● Records shown:

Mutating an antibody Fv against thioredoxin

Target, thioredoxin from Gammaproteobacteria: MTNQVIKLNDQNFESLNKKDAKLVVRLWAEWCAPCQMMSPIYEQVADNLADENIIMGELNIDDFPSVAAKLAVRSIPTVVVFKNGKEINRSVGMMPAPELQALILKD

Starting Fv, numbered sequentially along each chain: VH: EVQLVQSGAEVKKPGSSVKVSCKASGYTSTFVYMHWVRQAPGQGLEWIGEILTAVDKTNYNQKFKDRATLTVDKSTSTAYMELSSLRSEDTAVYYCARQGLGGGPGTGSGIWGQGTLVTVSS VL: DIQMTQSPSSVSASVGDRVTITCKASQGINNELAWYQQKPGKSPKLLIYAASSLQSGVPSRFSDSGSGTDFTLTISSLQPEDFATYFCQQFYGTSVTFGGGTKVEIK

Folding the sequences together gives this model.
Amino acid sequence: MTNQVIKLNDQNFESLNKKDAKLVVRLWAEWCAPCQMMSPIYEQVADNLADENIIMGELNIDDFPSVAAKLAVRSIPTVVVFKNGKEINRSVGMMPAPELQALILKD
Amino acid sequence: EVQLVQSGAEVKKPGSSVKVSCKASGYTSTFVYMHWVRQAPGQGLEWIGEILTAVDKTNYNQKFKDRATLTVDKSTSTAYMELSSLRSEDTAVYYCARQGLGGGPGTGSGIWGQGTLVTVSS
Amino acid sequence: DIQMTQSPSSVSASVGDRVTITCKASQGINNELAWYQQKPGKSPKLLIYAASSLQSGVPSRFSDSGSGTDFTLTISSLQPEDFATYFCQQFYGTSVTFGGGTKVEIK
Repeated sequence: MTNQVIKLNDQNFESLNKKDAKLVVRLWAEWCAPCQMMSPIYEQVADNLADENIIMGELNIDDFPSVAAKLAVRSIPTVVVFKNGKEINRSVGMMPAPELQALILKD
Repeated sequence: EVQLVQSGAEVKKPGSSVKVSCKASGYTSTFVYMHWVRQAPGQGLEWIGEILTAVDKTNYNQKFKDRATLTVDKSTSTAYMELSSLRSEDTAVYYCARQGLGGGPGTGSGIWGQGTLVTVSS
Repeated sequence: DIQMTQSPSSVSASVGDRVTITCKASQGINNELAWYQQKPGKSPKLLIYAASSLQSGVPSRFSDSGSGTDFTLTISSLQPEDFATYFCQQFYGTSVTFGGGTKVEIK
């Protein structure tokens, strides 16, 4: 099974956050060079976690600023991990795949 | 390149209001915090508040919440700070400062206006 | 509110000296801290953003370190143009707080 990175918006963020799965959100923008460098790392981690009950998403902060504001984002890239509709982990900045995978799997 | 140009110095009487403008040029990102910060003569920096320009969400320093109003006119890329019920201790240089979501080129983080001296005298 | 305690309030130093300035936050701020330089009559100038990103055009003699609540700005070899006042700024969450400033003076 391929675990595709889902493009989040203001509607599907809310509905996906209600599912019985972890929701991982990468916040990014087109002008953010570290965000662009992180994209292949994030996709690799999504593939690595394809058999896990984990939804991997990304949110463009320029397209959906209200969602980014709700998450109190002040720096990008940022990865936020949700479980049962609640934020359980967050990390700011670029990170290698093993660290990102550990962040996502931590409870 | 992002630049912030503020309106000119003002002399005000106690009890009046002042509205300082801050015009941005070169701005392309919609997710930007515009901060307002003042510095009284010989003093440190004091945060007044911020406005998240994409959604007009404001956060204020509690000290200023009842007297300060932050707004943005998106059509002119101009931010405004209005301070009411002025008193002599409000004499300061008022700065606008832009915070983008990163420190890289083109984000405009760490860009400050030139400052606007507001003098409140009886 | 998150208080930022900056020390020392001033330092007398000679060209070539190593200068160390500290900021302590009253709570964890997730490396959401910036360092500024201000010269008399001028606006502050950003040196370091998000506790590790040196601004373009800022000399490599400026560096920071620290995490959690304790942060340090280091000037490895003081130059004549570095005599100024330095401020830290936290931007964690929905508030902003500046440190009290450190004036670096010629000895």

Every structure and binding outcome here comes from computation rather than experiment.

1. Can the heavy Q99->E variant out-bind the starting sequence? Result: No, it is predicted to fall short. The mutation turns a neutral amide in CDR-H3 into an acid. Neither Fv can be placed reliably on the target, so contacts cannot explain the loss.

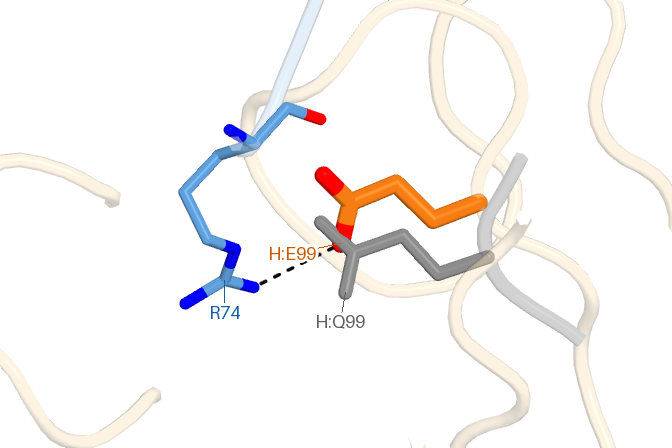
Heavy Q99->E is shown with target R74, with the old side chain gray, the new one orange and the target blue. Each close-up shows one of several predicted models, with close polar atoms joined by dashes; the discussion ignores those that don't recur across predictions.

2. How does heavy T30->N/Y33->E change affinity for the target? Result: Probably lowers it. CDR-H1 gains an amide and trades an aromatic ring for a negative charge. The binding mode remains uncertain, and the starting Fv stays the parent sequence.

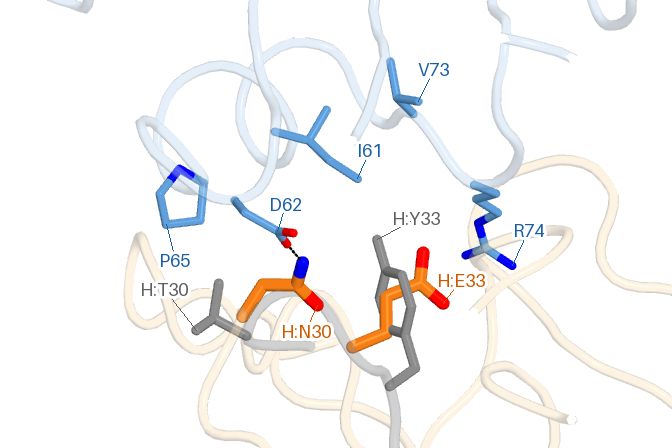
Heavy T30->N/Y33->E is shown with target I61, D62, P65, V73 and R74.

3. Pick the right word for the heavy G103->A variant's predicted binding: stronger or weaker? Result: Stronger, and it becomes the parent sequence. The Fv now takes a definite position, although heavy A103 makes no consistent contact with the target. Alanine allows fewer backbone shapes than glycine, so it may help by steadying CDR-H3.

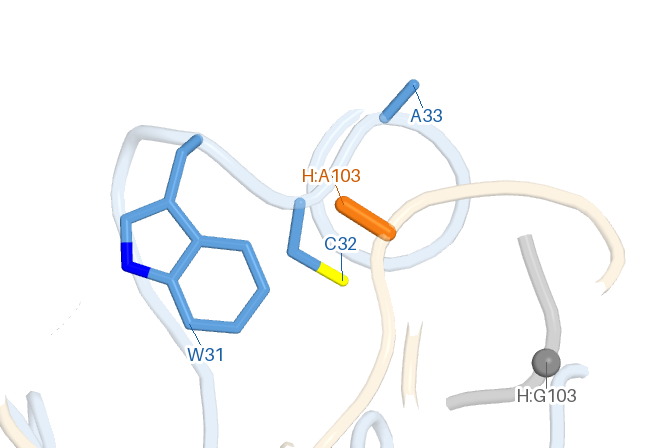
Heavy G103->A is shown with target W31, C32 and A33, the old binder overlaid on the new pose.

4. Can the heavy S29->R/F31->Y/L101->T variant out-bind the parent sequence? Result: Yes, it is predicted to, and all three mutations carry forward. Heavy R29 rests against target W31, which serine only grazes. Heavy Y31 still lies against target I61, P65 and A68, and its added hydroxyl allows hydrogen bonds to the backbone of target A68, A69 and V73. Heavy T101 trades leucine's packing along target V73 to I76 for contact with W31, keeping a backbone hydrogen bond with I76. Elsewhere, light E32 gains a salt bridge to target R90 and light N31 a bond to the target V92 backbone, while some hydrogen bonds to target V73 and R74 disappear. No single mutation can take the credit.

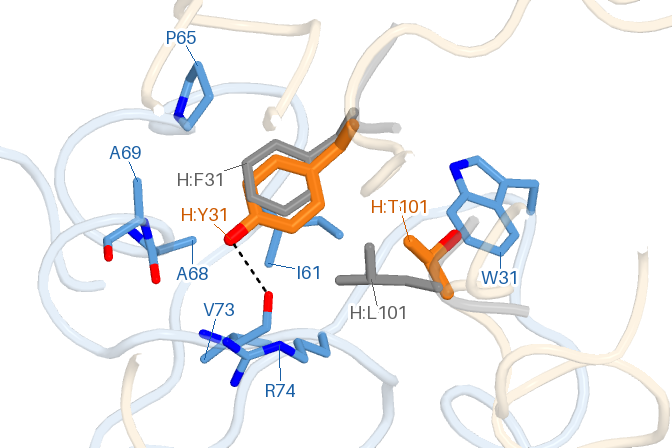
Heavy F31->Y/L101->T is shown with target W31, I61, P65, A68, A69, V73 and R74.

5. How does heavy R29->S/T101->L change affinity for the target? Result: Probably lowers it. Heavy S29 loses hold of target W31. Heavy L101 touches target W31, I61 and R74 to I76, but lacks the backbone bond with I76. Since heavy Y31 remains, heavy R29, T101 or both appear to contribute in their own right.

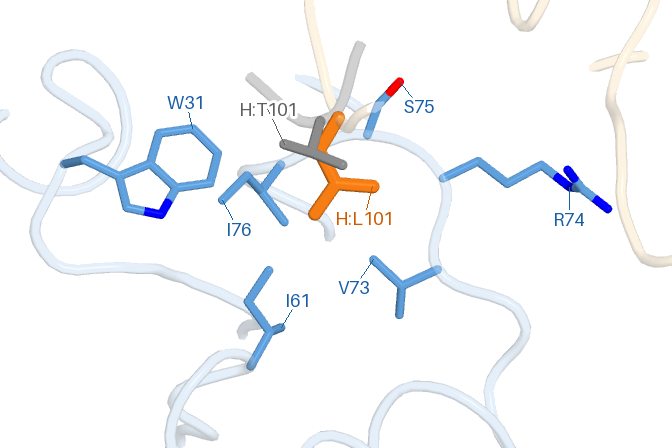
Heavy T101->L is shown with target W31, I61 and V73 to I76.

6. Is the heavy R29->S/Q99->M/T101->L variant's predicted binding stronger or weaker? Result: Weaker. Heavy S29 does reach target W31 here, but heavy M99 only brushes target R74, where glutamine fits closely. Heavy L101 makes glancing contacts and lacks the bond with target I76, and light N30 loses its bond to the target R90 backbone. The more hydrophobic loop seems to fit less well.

● Assignment:
Any picture among the entries must be skipped; copy all else exactly.

● Output for this task:
Mutating an antibody Fv against thioredoxin

Target, thioredoxin from Gammaproteobacteria: MTNQVIKLNDQNFESLNKKDAKLVVRLWAEWCAPCQMMSPIYEQVADNLADENIIMGELNIDDFPSVAAKLAVRSIPTVVVFKNGKEINRSVGMMPAPELQALILKD

Starting Fv, numbered sequentially along each chain: VH: EVQLVQSGAEVKKPGSSVKVSCKASGYTSTFVYMHWVRQAPGQGLEWIGEILTAVDKTNYNQKFKDRATLTVDKSTSTAYMELSSLRSEDTAVYYCARQGLGGGPGTGSGIWGQGTLVTVSS VL: DIQMTQSPSSVSASVGDRVTITCKASQGINNELAWYQQKPGKSPKLLIYAASSLQSGVPSRFSDSGSGTDFTLTISSLQPEDFATYFCQQFYGTSVTFGGGTKVEIK

Folding the sequences together gives this model.
Amino acid sequence: MTNQVIKLNDQNFESLNKKDAKLVVRLWAEWCAPCQMMSPIYEQVADNLADENIIMGELNIDDFPSVAAKLAVRSIPTVVVFKNGKEINRSVGMMPAPELQALILKD
Amino acid sequence: EVQLVQSGAEVKKPGSSVKVSCKASGYTSTFVYMHWVRQAPGQGLEWIGEILTAVDKTNYNQKFKDRATLTVDKSTSTAYMELSSLRSEDTAVYYCARQGLGGGPGTGSGIWGQGTLVTVSS
Amino acid sequence: DIQMTQSPSSVSASVGDRVTITCKASQGINNELAWYQQKPGKSPKLLIYAASSLQSGVPSRFSDSGSGTDFTLTISSLQPEDFATYFCQQFYGTSVTFGGGTKVEIK
Repeated sequence: MTNQVIKLNDQNFESLNKKDAKLVVRLWAEWCAPCQMMSPIYEQVADNLADENIIMGELNIDDFPSVAAKLAVRSIPTVVVFKNGKEINRSVGMMPAPELQALILKD
Repeated sequence: EVQLVQSGAEVKKPGSSVKVSCKASGYTSTFVYMHWVRQAPGQGLEWIGEILTAVDKTNYNQKFKDRATLTVDKSTSTAYMELSSLRSEDTAVYYCARQGLGGGPGTGSGIWGQGTLVTVSS
Repeated sequence: DIQMTQSPSSVSASVGDRVTITCKASQGINNELAWYQQKPGKSPKLLIYAASSLQSGVPSRFSDSGSGTDFTLTISSLQPEDFATYFCQQFYGTSVTFGGGTKVEIK
């Protein structure tokens, strides 16, 4: 099974956050060079976690600023991990795949 | 390149209001915090508040919440700070400062206006 | 509110000296801290953003370190143009707080 990175918006963020799965959100923008460098790392981690009950998403902060504001984002890239509709982990900045995978799997 | 140009110095009487403008040029990102910060003569920096320009969400320093109003006119890329019920201790240089979501080129983080001296005298 | 305690309030130093300035936050701020330089009559100038990103055009003699609540700005070899006042700024969450400033003076 391929675990595709889902493009989040203001509607599907809310509905996906209600599912019985972890929701991982990468916040990014087109002008953010570290965000662009992180994209292949994030996709690799999504593939690595394809058999896990984990939804991997990304949110463009320029397209959906209200969602980014709700998450109190002040720096990008940022990865936020949700479980049962609640934020359980967050990390700011670029990170290698093993660290990102550990962040996502931590409870 | 992002630049912030503020309106000119003002002399005000106690009890009046002042509205300082801050015009941005070169701005392309919609997710930007515009901060307002003042510095009284010989003093440190004091945060007044911020406005998240994409959604007009404001956060204020509690000290200023009842007297300060932050707004943005998106059509002119101009931010405004209005301070009411002025008193002599409000004499300061008022700065606008832009915070983008990163420190890289083109984000405009760490860009400050030139400052606007507001003098409140009886 | 998150208080930022900056020390020392001033330092007398000679060209070539190593200068160390500290900021302590009253709570964890997730490396959401910036360092500024201000010269008399001028606006502050950003040196370091998000506790590790040196601004373009800022000399490599400026560096920071620290995490959690304790942060340090280091000037490895003081130059004549570095005599100024330095401020830290936290931007964690929905508030902003500046440190009290450190004036670096010629000895």

Every structure and binding outcome here comes from computation rather than experiment.

1. Can the heavy Q99->E variant out-bind the starting sequence? Result: No, it is predicted to fall short. The mutation turns a neutral amide in CDR-H3 into an acid. Neither Fv can be placed reliably on the target, so contacts cannot explain the loss.

Heavy Q99->E is shown with target R74, with the old side chain gray, the new one orange and the target blue. Each close-up shows one of several predicted models, with close polar atoms joined by dashes; the discussion ignores those that don't recur across predictions.

2. How does heavy T30->N/Y33->E change affinity for the target? Result: Probably lowers it. CDR-H1 gains an amide and trades an aromatic ring for a negative charge. The binding mode remains uncertain, and the starting Fv stays the parent sequence.

Heavy T30->N/Y33->E is shown with target I61, D62, P65, V73 and R74.

3. Pick the right word for the heavy G103->A variant's predicted binding: stronger or weaker? Result: Stronger, and it becomes the parent sequence. The Fv now takes a definite position, although heavy A103 makes no consistent contact with the target. Alanine allows fewer backbone shapes than glycine, so it may help by steadying CDR-H3.

Heavy G103->A is shown with target W31, C32 and A33, the old binder overlaid on the new pose.

4. Can the heavy S29->R/F31->Y/L101->T variant out-bind the parent sequence? Result: Yes, it is predicted to, and all three mutations carry forward. Heavy R29 rests against target W31, which serine only grazes. Heavy Y31 still lies against target I61, P65 and A68, and its added hydroxyl allows hydrogen bonds to the backbone of target A68, A69 and V73. Heavy T101 trades leucine's packing along target V73 to I76 for contact with W31, keeping a backbone hydrogen bond with I76. Elsewhere, light E32 gains a salt bridge to target R90 and light N31 a bond to the target V92 backbone, while some hydrogen bonds to target V73 and R74 disappear. No single mutation can take the credit.

Heavy F31->Y/L101->T is shown with target W31, I61, P65, A68, A69, V73 and R74.

5. How does heavy R29->S/T101->L change affinity for the target? Result: Probably lowers it. Heavy S29 loses hold of target W31. Heavy L101 touches target W31, I61 and R74 to I76, but lacks the backbone bond with I76. Since heavy Y31 remains, heavy R29, T101 or both appear to contribute in their own right.

Heavy T101->L is shown with target W31, I61 and V73 to I76.

6. Is the heavy R29->S/Q99->M/T101->L variant's predicted binding stronger or weaker? Result: Weaker. Heavy S29 does reach target W31 here, but heavy M99 only brushes target R74, where glutamine fits closely. Heavy L101 makes glancing contacts and lacks the bond with target I76, and light N30 loses its bond to the target R90 backbone. The more hydrophobic loop seems to fit less well.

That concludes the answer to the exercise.